それで、これはやはり購入すべきものだろうという直感から、すぐに買うことを決意したのだった。
少しばかり予算がオーバーしていたから、他に買おうと思っていた本を元の場所に戻してから会計に向かった。店員はこんな高校生が経営を?といった訝しんでいる様子であったが全然気にならなかった。
帰りの際、僕はちょっとばかり興奮気味だった。例の一文を聞いてから根拠の無い自信が溢れている気がした。
きっとこの本の続きには人生の指針になるようなことが書いてあるに違いない、きっとバイブルになるんじゃないだろうか。この本を読んだらきっと僕は明日からなすべきことがはっきりする、今はまだ具体的にはわからないかもしれないのだけど、すぐにわかるはずだ。そうしたら、僕はきっと今よりマシでいい人生を送って行くことができる。そしたらきっと明るい行く末になってくれるんじゃないか、と期待していた。
しかし、結果から先に言ってしまうと、この期待は簡単に砕けることになった。
自宅に着いてからすぐにこの本を読んでみたのだが、高校生の僕には理解できるような内容ではなかったのだ。例の一文以降のくだりは、いかに目的が大事かを解く内容になっていて、次にどんな言葉が続くかを楽しみにしていた。だけど繰り返しの説明が続いており、何度も同じことを聞かされている気分になってきた。ここまでならまだいいのだが、具体的な説明といったら、いかにして会社を存続させる為にはどのように経営者はすべきか、などと書いてあったり、ビジョンを持って行動すべきなのだ、とか書いてあって全く身に浸みる感じはなかった。
僕はなんだか騙されたような気がしてならなかった。つまりこの本は、あくまで会社経営のことが書かれているのであって、僕が探しているような目的については書かれてはいないということなのだ。

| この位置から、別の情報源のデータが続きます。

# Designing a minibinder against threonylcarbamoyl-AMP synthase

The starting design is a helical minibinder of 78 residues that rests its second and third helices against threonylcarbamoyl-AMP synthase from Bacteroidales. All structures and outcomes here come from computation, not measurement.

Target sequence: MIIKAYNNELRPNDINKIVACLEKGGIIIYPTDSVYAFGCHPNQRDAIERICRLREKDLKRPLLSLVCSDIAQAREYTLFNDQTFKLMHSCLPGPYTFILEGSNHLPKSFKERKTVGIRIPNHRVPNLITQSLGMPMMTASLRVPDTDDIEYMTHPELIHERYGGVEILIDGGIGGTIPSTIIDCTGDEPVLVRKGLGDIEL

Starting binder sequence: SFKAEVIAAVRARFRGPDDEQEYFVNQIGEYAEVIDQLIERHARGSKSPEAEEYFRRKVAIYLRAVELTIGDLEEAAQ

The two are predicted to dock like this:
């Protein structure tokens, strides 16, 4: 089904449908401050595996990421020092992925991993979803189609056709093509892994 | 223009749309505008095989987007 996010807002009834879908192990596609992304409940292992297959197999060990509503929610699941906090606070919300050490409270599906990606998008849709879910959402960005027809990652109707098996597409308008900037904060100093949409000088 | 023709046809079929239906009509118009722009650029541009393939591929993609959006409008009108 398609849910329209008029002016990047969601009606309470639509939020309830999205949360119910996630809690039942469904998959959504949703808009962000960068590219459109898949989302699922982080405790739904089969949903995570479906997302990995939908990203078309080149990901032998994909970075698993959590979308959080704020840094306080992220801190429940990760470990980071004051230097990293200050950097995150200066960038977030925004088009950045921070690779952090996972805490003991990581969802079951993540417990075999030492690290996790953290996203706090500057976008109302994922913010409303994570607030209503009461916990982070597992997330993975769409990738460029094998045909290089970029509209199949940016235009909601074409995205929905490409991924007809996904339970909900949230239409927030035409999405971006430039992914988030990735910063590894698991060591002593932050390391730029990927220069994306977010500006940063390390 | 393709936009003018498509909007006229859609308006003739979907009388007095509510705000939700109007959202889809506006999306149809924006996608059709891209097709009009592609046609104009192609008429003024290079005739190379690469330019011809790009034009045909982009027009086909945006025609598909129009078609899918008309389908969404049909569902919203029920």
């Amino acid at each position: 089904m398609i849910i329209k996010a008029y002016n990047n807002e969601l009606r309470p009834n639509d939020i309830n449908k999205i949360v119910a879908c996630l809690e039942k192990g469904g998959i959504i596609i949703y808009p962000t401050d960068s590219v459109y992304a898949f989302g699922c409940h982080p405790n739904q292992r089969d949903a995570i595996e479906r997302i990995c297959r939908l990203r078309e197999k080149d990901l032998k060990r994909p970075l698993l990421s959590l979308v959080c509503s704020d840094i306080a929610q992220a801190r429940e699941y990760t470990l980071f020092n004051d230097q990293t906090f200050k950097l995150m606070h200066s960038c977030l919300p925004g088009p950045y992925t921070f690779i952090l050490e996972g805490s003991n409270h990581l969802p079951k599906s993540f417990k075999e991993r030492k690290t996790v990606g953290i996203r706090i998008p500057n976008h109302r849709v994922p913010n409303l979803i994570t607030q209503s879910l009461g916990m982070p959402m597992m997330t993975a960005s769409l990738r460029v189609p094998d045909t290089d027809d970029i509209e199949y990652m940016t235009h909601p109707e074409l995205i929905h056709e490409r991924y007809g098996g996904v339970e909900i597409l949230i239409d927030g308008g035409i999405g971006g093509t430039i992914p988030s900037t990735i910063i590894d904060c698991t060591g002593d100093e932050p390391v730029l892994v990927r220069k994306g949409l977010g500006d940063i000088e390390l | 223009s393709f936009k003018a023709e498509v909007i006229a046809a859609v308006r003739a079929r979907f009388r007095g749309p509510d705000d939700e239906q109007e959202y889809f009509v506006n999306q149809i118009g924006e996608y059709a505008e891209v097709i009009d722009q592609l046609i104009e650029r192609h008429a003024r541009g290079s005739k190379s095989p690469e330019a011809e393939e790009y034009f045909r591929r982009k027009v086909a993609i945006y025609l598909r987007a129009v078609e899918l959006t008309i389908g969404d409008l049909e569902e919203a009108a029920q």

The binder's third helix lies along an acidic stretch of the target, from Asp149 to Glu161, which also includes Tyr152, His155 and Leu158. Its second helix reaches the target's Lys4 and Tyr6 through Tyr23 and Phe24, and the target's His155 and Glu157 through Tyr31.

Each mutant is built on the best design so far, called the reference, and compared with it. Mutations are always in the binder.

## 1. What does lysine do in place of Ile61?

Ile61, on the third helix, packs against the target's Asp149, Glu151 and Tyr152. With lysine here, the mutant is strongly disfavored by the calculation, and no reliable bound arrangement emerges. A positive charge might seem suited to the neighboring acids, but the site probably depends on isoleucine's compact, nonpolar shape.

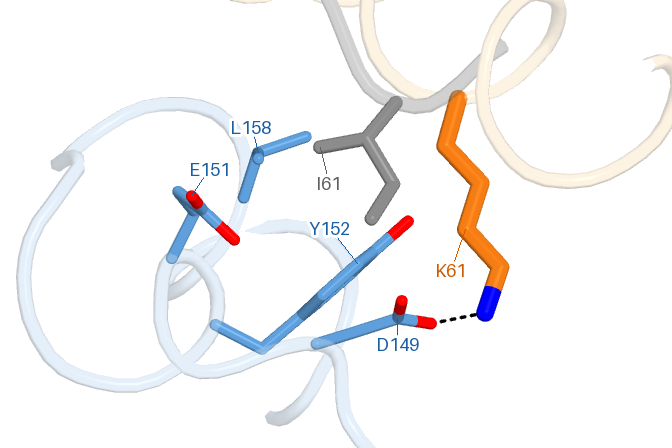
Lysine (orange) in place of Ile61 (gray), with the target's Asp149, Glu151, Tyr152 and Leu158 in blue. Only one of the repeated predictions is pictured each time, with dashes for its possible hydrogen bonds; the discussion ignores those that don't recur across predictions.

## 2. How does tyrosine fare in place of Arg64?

本の表紙の腕組みをした年配の人がほくそ笑んでいるように見えてイラついた。
それから、事あるごとにこの本を開いてみたが、結局のところ、僕が探しているような目的は見つけることができなかった。目的は簡単には転がっていない。そんなことはわかっていたのだけれども、見つかっていない状態はけっこう不安なものでもある。そういうわけで、僕は一般的な高校生と同じく、2年後に控えている大学受験に向けて勉強をするしか他にやることがなかった。
考えてみれば、この勉強にも立派な目的があるわけで、蔑ろにできるものでもない。そう、特に自分の目的も見いだせていないような僕にとっては、高校を卒業し、さらに大学を終えてからの人生で、安定した生活が送れるかどうか、決まってしまうチケットを得られるかどうか、重要なことには違いない。だからこそ、受験のみを目的にしてしまえば話は簡単なのだ。明快自明のこと、いたってシンプルだ。僕は暗く笑った。
それなのに、どこか納得ができていない自分がいるのが許せなかった。自分で自分に話をややこしくするなといっても、だって仕方がないじゃんと言い訳じみた答えしかが思い浮かばなかった。なんだか情けなくなってくる。しかたがない、なんてことで片付けられるものでもないことはわかるのだけれども、どうしようもない。ひとまずは英語のテキストを進めることにした。
そんなことをしている内に、春休みが終わる2日前になっていた。